====== DATA PROVIDED ======
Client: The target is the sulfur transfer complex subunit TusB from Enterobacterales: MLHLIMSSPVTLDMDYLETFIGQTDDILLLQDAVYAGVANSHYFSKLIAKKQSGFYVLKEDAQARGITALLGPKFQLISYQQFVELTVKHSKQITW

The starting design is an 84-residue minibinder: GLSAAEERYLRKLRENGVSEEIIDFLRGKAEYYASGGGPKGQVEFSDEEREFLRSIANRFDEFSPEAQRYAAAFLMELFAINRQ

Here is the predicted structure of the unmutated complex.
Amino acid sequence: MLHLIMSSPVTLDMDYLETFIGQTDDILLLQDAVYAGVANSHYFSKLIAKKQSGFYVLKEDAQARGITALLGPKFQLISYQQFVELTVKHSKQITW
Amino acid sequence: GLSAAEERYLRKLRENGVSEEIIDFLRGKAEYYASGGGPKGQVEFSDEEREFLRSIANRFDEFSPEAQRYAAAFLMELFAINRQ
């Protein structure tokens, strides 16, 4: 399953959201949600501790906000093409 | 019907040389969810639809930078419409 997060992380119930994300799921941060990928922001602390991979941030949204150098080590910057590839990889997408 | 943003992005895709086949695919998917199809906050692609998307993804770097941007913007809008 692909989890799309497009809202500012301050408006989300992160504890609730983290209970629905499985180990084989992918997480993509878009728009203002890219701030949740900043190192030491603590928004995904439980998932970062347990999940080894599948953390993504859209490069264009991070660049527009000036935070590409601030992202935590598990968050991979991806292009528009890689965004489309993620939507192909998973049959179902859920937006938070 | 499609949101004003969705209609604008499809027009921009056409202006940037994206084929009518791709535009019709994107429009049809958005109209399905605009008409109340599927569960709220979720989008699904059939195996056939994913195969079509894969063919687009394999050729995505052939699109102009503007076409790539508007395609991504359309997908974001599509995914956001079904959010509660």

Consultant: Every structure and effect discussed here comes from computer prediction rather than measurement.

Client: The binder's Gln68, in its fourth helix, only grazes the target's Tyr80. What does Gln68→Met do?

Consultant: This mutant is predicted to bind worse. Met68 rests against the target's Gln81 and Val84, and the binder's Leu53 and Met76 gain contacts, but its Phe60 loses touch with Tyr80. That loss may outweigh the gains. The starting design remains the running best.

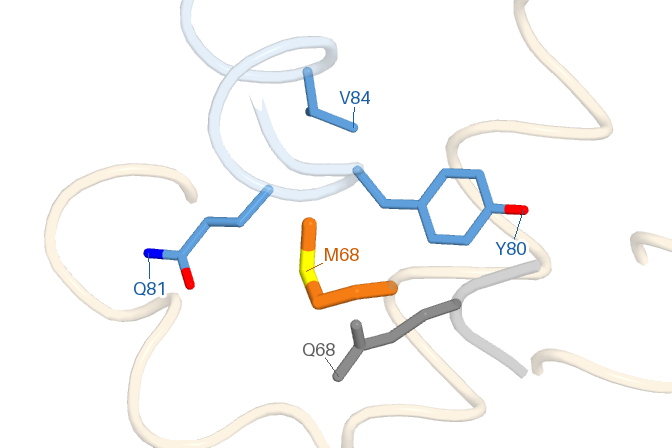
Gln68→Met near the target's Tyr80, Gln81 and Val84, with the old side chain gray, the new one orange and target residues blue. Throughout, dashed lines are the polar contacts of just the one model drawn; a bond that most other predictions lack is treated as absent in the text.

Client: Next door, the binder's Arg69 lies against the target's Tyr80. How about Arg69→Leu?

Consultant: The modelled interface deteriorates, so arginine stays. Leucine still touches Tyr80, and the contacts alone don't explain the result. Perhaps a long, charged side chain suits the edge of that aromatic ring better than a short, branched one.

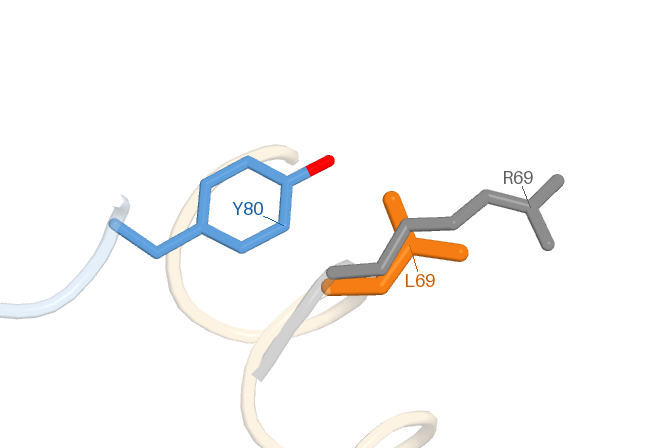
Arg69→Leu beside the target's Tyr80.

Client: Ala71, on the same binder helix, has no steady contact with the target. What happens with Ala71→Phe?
======
TRY IT: Leave every picture out. Retype the remaining data exactly.

SOLUTION BELOW:
Client: The target is the sulfur transfer complex subunit TusB from Enterobacterales: MLHLIMSSPVTLDMDYLETFIGQTDDILLLQDAVYAGVANSHYFSKLIAKKQSGFYVLKEDAQARGITALLGPKFQLISYQQFVELTVKHSKQITW

The starting design is an 84-residue minibinder: GLSAAEERYLRKLRENGVSEEIIDFLRGKAEYYASGGGPKGQVEFSDEEREFLRSIANRFDEFSPEAQRYAAAFLMELFAINRQ

Here is the predicted structure of the unmutated complex.
Amino acid sequence: MLHLIMSSPVTLDMDYLETFIGQTDDILLLQDAVYAGVANSHYFSKLIAKKQSGFYVLKEDAQARGITALLGPKFQLISYQQFVELTVKHSKQITW
Amino acid sequence: GLSAAEERYLRKLRENGVSEEIIDFLRGKAEYYASGGGPKGQVEFSDEEREFLRSIANRFDEFSPEAQRYAAAFLMELFAINRQ
């Protein structure tokens, strides 16, 4: 399953959201949600501790906000093409 | 019907040389969810639809930078419409 997060992380119930994300799921941060990928922001602390991979941030949204150098080590910057590839990889997408 | 943003992005895709086949695919998917199809906050692609998307993804770097941007913007809008 692909989890799309497009809202500012301050408006989300992160504890609730983290209970629905499985180990084989992918997480993509878009728009203002890219701030949740900043190192030491603590928004995904439980998932970062347990999940080894599948953390993504859209490069264009991070660049527009000036935070590409601030992202935590598990968050991979991806292009528009890689965004489309993620939507192909998973049959179902859920937006938070 | 499609949101004003969705209609604008499809027009921009056409202006940037994206084929009518791709535009019709994107429009049809958005109209399905605009008409109340599927569960709220979720989008699904059939195996056939994913195969079509894969063919687009394999050729995505052939699109102009503007076409790539508007395609991504359309997908974001599509995914956001079904959010509660």

Consultant: Every structure and effect discussed here comes from computer prediction rather than measurement.

Client: The binder's Gln68, in its fourth helix, only grazes the target's Tyr80. What does Gln68→Met do?

Consultant: This mutant is predicted to bind worse. Met68 rests against the target's Gln81 and Val84, and the binder's Leu53 and Met76 gain contacts, but its Phe60 loses touch with Tyr80. That loss may outweigh the gains. The starting design remains the running best.

Gln68→Met near the target's Tyr80, Gln81 and Val84, with the old side chain gray, the new one orange and target residues blue. Throughout, dashed lines are the polar contacts of just the one model drawn; a bond that most other predictions lack is treated as absent in the text.

Client: Next door, the binder's Arg69 lies against the target's Tyr80. How about Arg69→Leu?

Consultant: The modelled interface deteriorates, so arginine stays. Leucine still touches Tyr80, and the contacts alone don't explain the result. Perhaps a long, charged side chain suits the edge of that aromatic ring better than a short, branched one.

Arg69→Leu beside the target's Tyr80.

Client: Ala71, on the same binder helix, has no steady contact with the target. What happens with Ala71→Phe?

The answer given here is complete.